General Procedure for the Synthesis of N-Substituted Carbazolones 3
To a solution of N-substituted 3-(arylamino)cyclohex-
2-enones 2a-n (1 mmol) in AcOH (15 mL) was added Pd(OAc)2 (0.1 mmol), and the resulting solution was heated at 100 ˚C and passed through oxygen flow (1.0 L/min).
TLC was used to monitor the reaction progress. After the consumption of starting material, the reaction mixture was extracted by EtOAc (3 × 15 mL). The organic phase was combined, dried (anhyd Na2SO4).
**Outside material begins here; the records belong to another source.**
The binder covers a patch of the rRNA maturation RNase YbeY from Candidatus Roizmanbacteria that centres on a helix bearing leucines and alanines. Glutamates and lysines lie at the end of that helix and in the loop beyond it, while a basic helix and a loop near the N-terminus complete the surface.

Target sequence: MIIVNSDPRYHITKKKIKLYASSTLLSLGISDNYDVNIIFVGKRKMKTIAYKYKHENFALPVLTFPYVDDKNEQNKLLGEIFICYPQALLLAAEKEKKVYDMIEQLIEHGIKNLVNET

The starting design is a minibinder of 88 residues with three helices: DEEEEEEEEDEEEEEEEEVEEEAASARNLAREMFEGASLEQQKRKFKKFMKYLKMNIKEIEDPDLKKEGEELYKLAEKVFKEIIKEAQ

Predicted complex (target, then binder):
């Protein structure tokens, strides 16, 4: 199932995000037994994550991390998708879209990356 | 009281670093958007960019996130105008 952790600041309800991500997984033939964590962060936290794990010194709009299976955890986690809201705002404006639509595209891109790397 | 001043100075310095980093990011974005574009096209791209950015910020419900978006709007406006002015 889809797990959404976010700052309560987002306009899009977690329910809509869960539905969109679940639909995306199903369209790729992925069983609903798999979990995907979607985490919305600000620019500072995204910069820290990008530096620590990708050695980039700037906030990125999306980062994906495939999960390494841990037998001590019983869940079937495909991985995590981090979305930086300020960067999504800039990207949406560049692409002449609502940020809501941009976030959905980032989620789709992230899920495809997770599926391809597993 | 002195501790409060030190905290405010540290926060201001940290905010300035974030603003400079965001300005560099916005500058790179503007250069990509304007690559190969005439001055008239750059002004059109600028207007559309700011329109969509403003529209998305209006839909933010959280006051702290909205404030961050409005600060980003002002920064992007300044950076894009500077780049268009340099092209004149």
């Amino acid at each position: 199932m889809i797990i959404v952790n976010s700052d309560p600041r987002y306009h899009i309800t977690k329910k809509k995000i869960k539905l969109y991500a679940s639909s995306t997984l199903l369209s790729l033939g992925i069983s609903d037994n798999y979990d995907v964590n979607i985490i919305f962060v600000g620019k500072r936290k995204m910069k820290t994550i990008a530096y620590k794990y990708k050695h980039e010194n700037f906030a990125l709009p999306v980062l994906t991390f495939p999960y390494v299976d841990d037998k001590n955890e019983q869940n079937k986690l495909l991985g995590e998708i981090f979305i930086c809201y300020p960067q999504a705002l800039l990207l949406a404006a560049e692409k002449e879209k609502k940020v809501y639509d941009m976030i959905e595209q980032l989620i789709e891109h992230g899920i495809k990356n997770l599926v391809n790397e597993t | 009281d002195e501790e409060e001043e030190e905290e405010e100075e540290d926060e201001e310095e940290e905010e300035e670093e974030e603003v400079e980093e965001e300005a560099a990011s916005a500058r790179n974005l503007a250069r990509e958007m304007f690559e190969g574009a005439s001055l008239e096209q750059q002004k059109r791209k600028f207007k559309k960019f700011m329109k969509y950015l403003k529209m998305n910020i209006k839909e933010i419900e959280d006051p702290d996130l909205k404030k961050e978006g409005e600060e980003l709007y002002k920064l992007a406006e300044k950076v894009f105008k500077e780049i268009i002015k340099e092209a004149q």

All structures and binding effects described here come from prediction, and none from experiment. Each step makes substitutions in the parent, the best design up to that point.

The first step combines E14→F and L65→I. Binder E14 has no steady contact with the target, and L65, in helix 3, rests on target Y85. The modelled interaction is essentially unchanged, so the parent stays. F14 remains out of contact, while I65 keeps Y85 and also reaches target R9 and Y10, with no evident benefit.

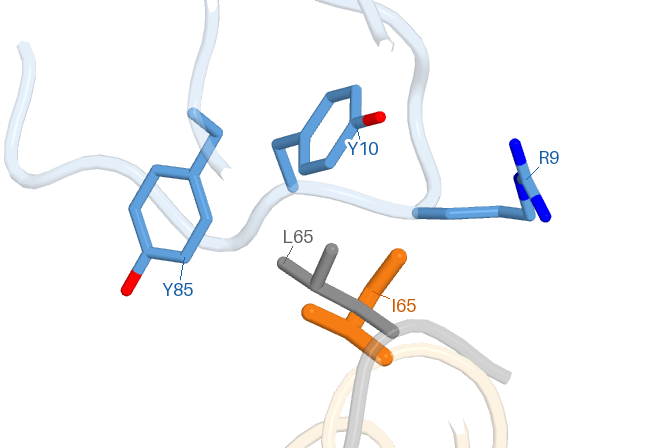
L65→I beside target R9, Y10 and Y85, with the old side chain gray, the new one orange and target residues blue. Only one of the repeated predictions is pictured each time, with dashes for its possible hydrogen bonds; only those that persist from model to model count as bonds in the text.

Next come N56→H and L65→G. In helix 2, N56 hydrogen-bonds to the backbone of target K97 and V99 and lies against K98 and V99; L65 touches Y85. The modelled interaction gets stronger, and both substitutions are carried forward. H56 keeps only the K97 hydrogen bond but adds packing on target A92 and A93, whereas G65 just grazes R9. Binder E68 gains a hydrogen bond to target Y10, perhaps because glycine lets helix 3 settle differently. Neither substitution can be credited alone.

After filtration, the solvent was removed under reduced pressure to give the crude product. The residue was purified by flash column chromatography (EtOAc-PE, 1:3) on silica gel to give the desired products 3a-n. Compound 3a:¹¹ white solid; mp 195-196 ˚C. ¹H NMR (400 MHz, CDCl3): δ = 8.27-8.23 (m, 1 H, ArH), 7.33-7.27 (m, 3 H, ArH), 3.72 (s, 3 H, NCH3), 2.95 (t, J = 6.0 Hz, 2 H, COCH2), 2.62 (t, J = 6.0 Hz, 2 H, CH2), 2.30-2.23 (m, 2 H, CH2). ESI-LRMS: m/z calcd for C13H13NO+: 200.1 [M + H+]; found: 200.1 [M + H+], 222 [M + Na+].
Compound 3b: brown solid; mp 230-231 ˚C. ¹H NMR (400 MHz, CDCl3): δ = 8.38 (d, J = 2.0 Hz, 1 H, ArH), 7.34 (dd, J = 9.0, 2.0 Hz, 1 H, ArH), 7.18 (d, J = 9.0 Hz, 1 H, ArH), 3.68 (s, 3 H, NCH3), 2.92 (t, J = 6.0 Hz, 2 H, COCH2), 2.56 (t, J = 6.0 Hz, 2 H, CH2), 2.28-2.22 (m, 2 H, CH2). ¹³C NMR (100 MHz, CDCl3): δ = 193.8, 153.0, 137.6, 134.9, 127.2, 125.8, 124.4, 111.8, 110.8, 37.7, 35.6, 23.1, 21.9. ESI-LRMS: m/z calcd for C13H12 79BrNO+: 280.0 [M + H+]; found: 280.0. The spectroscopic data for all the new compounds can be found in the Supporting Information.